# What this task involves:
Every record should be copied exactly, and the images omitted.

# Extracted records:

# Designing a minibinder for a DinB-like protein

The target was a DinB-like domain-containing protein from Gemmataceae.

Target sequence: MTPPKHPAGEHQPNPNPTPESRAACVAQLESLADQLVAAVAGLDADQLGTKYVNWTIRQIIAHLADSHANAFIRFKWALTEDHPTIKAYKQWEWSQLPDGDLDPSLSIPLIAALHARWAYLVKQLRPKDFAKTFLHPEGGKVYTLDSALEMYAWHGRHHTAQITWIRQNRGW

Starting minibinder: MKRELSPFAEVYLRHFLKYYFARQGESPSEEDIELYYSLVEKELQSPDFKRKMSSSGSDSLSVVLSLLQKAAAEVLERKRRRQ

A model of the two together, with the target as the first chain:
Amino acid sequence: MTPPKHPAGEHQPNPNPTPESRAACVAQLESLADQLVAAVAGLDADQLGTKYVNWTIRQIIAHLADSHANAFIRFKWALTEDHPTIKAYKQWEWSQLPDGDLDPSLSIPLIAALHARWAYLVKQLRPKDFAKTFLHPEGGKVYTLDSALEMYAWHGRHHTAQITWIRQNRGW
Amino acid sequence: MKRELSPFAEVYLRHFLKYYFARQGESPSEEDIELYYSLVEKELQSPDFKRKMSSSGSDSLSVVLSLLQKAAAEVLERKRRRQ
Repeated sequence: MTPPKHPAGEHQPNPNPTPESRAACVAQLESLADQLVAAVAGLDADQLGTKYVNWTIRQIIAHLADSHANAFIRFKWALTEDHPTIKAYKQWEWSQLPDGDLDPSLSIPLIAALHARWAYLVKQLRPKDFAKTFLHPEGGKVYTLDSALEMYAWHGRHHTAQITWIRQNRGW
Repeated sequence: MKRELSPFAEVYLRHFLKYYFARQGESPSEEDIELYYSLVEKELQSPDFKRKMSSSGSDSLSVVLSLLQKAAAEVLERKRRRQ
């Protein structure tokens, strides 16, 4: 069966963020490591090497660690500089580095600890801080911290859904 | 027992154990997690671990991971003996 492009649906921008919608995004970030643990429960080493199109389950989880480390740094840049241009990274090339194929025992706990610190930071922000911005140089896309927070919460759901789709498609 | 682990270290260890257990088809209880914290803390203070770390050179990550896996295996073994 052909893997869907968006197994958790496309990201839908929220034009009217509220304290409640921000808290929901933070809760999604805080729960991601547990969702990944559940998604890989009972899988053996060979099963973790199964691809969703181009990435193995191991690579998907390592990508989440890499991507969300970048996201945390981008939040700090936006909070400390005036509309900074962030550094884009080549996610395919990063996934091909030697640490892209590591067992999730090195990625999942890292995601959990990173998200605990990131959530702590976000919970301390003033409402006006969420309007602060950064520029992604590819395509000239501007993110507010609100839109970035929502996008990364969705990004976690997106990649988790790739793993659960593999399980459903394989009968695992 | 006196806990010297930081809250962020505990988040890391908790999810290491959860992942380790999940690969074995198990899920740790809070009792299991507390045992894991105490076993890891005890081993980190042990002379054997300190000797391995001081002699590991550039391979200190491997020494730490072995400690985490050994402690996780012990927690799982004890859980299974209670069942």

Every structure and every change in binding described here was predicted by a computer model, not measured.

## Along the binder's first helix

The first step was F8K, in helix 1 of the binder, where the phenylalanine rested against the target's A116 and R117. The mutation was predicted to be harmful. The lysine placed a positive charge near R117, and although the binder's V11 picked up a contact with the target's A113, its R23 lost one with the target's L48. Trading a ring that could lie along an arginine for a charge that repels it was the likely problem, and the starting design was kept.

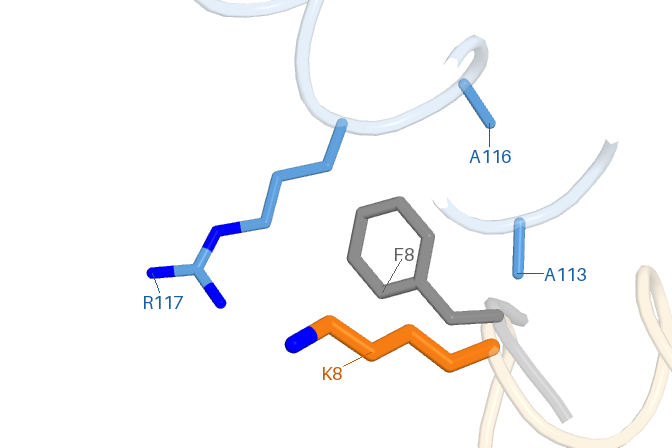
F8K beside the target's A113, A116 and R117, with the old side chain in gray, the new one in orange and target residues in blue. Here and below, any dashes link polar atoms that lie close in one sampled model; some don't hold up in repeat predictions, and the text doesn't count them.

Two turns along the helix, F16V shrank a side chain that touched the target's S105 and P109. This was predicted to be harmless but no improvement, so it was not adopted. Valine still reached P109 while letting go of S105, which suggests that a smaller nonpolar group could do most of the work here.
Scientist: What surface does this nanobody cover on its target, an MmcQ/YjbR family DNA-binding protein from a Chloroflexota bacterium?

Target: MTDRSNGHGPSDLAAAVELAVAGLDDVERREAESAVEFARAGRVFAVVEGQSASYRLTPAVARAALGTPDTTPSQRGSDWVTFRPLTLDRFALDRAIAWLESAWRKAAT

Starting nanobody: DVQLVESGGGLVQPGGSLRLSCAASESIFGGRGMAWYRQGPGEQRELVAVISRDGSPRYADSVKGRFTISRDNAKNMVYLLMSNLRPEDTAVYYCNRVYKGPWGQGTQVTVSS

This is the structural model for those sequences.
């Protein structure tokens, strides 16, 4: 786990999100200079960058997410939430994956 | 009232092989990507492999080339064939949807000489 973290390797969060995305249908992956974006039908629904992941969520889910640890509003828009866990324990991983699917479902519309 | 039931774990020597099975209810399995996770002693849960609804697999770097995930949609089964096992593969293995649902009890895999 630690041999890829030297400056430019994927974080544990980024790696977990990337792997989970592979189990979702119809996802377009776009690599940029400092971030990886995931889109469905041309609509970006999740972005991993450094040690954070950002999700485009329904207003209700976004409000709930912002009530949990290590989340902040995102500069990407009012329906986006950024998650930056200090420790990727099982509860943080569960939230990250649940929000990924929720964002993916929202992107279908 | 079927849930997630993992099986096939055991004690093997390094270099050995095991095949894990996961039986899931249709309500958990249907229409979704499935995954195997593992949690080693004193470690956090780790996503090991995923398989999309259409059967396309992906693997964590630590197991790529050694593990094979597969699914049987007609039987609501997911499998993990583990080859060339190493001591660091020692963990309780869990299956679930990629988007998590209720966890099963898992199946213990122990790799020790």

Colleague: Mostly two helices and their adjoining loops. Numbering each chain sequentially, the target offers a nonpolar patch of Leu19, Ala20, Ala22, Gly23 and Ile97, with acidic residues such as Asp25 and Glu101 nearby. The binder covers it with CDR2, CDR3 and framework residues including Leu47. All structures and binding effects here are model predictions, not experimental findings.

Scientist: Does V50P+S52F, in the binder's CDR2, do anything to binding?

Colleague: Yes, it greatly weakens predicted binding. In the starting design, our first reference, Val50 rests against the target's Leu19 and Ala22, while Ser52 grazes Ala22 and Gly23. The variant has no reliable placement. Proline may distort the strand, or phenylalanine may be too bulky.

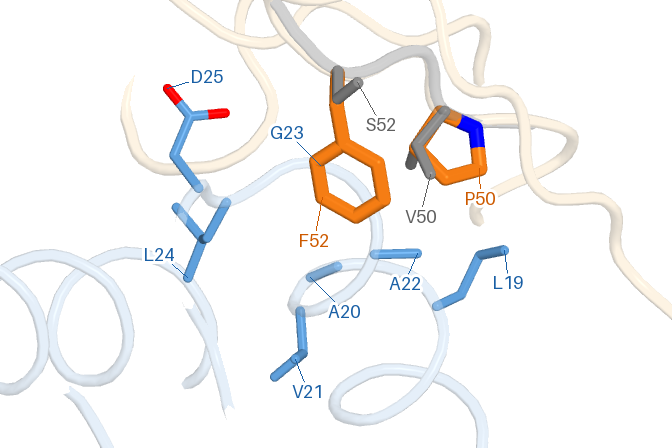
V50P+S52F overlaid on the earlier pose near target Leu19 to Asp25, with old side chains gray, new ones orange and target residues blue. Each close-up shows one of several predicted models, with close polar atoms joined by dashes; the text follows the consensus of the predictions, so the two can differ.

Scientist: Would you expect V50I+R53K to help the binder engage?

# Solution:
# Designing a minibinder for a DinB-like protein

The target was a DinB-like domain-containing protein from Gemmataceae.

Target sequence: MTPPKHPAGEHQPNPNPTPESRAACVAQLESLADQLVAAVAGLDADQLGTKYVNWTIRQIIAHLADSHANAFIRFKWALTEDHPTIKAYKQWEWSQLPDGDLDPSLSIPLIAALHARWAYLVKQLRPKDFAKTFLHPEGGKVYTLDSALEMYAWHGRHHTAQITWIRQNRGW

Starting minibinder: MKRELSPFAEVYLRHFLKYYFARQGESPSEEDIELYYSLVEKELQSPDFKRKMSSSGSDSLSVVLSLLQKAAAEVLERKRRRQ

A model of the two together, with the target as the first chain:
Amino acid sequence: MTPPKHPAGEHQPNPNPTPESRAACVAQLESLADQLVAAVAGLDADQLGTKYVNWTIRQIIAHLADSHANAFIRFKWALTEDHPTIKAYKQWEWSQLPDGDLDPSLSIPLIAALHARWAYLVKQLRPKDFAKTFLHPEGGKVYTLDSALEMYAWHGRHHTAQITWIRQNRGW
Amino acid sequence: MKRELSPFAEVYLRHFLKYYFARQGESPSEEDIELYYSLVEKELQSPDFKRKMSSSGSDSLSVVLSLLQKAAAEVLERKRRRQ
Repeated sequence: MTPPKHPAGEHQPNPNPTPESRAACVAQLESLADQLVAAVAGLDADQLGTKYVNWTIRQIIAHLADSHANAFIRFKWALTEDHPTIKAYKQWEWSQLPDGDLDPSLSIPLIAALHARWAYLVKQLRPKDFAKTFLHPEGGKVYTLDSALEMYAWHGRHHTAQITWIRQNRGW
Repeated sequence: MKRELSPFAEVYLRHFLKYYFARQGESPSEEDIELYYSLVEKELQSPDFKRKMSSSGSDSLSVVLSLLQKAAAEVLERKRRRQ
């Protein structure tokens, strides 16, 4: 069966963020490591090497660690500089580095600890801080911290859904 | 027992154990997690671990991971003996 492009649906921008919608995004970030643990429960080493199109389950989880480390740094840049241009990274090339194929025992706990610190930071922000911005140089896309927070919460759901789709498609 | 682990270290260890257990088809209880914290803390203070770390050179990550896996295996073994 052909893997869907968006197994958790496309990201839908929220034009009217509220304290409640921000808290929901933070809760999604805080729960991601547990969702990944559940998604890989009972899988053996060979099963973790199964691809969703181009990435193995191991690579998907390592990508989440890499991507969300970048996201945390981008939040700090936006909070400390005036509309900074962030550094884009080549996610395919990063996934091909030697640490892209590591067992999730090195990625999942890292995601959990990173998200605990990131959530702590976000919970301390003033409402006006969420309007602060950064520029992604590819395509000239501007993110507010609100839109970035929502996008990364969705990004976690997106990649988790790739793993659960593999399980459903394989009968695992 | 006196806990010297930081809250962020505990988040890391908790999810290491959860992942380790999940690969074995198990899920740790809070009792299991507390045992894991105490076993890891005890081993980190042990002379054997300190000797391995001081002699590991550039391979200190491997020494730490072995400690985490050994402690996780012990927690799982004890859980299974209670069942």

Every structure and every change in binding described here was predicted by a computer model, not measured.

## Along the binder's first helix

The first step was F8K, in helix 1 of the binder, where the phenylalanine rested against the target's A116 and R117. The mutation was predicted to be harmful. The lysine placed a positive charge near R117, and although the binder's V11 picked up a contact with the target's A113, its R23 lost one with the target's L48. Trading a ring that could lie along an arginine for a charge that repels it was the likely problem, and the starting design was kept.

F8K beside the target's A113, A116 and R117, with the old side chain in gray, the new one in orange and target residues in blue. Here and below, any dashes link polar atoms that lie close in one sampled model; some don't hold up in repeat predictions, and the text doesn't count them.

Two turns along the helix, F16V shrank a side chain that touched the target's S105 and P109. This was predicted to be harmless but no improvement, so it was not adopted. Valine still reached P109 while letting go of S105, which suggests that a smaller nonpolar group could do most of the work here.
Scientist: What surface does this nanobody cover on its target, an MmcQ/YjbR family DNA-binding protein from a Chloroflexota bacterium?

Target: MTDRSNGHGPSDLAAAVELAVAGLDDVERREAESAVEFARAGRVFAVVEGQSASYRLTPAVARAALGTPDTTPSQRGSDWVTFRPLTLDRFALDRAIAWLESAWRKAAT

Starting nanobody: DVQLVESGGGLVQPGGSLRLSCAASESIFGGRGMAWYRQGPGEQRELVAVISRDGSPRYADSVKGRFTISRDNAKNMVYLLMSNLRPEDTAVYYCNRVYKGPWGQGTQVTVSS

This is the structural model for those sequences.
């Protein structure tokens, strides 16, 4: 786990999100200079960058997410939430994956 | 009232092989990507492999080339064939949807000489 973290390797969060995305249908992956974006039908629904992941969520889910640890509003828009866990324990991983699917479902519309 | 039931774990020597099975209810399995996770002693849960609804697999770097995930949609089964096992593969293995649902009890895999 630690041999890829030297400056430019994927974080544990980024790696977990990337792997989970592979189990979702119809996802377009776009690599940029400092971030990886995931889109469905041309609509970006999740972005991993450094040690954070950002999700485009329904207003209700976004409000709930912002009530949990290590989340902040995102500069990407009012329906986006950024998650930056200090420790990727099982509860943080569960939230990250649940929000990924929720964002993916929202992107279908 | 079927849930997630993992099986096939055991004690093997390094270099050995095991095949894990996961039986899931249709309500958990249907229409979704499935995954195997593992949690080693004193470690956090780790996503090991995923398989999309259409059967396309992906693997964590630590197991790529050694593990094979597969699914049987007609039987609501997911499998993990583990080859060339190493001591660091020692963990309780869990299956679930990629988007998590209720966890099963898992199946213990122990790799020790």

Colleague: Mostly two helices and their adjoining loops. Numbering each chain sequentially, the target offers a nonpolar patch of Leu19, Ala20, Ala22, Gly23 and Ile97, with acidic residues such as Asp25 and Glu101 nearby. The binder covers it with CDR2, CDR3 and framework residues including Leu47. All structures and binding effects here are model predictions, not experimental findings.

Scientist: Does V50P+S52F, in the binder's CDR2, do anything to binding?

Colleague: Yes, it greatly weakens predicted binding. In the starting design, our first reference, Val50 rests against the target's Leu19 and Ala22, while Ser52 grazes Ala22 and Gly23. The variant has no reliable placement. Proline may distort the strand, or phenylalanine may be too bulky.

V50P+S52F overlaid on the earlier pose near target Leu19 to Asp25, with old side chains gray, new ones orange and target residues blue. Each close-up shows one of several predicted models, with close polar atoms joined by dashes; the text follows the consensus of the predictions, so the two can differ.

Scientist: Would you expect V50I+R53K to help the binder engage?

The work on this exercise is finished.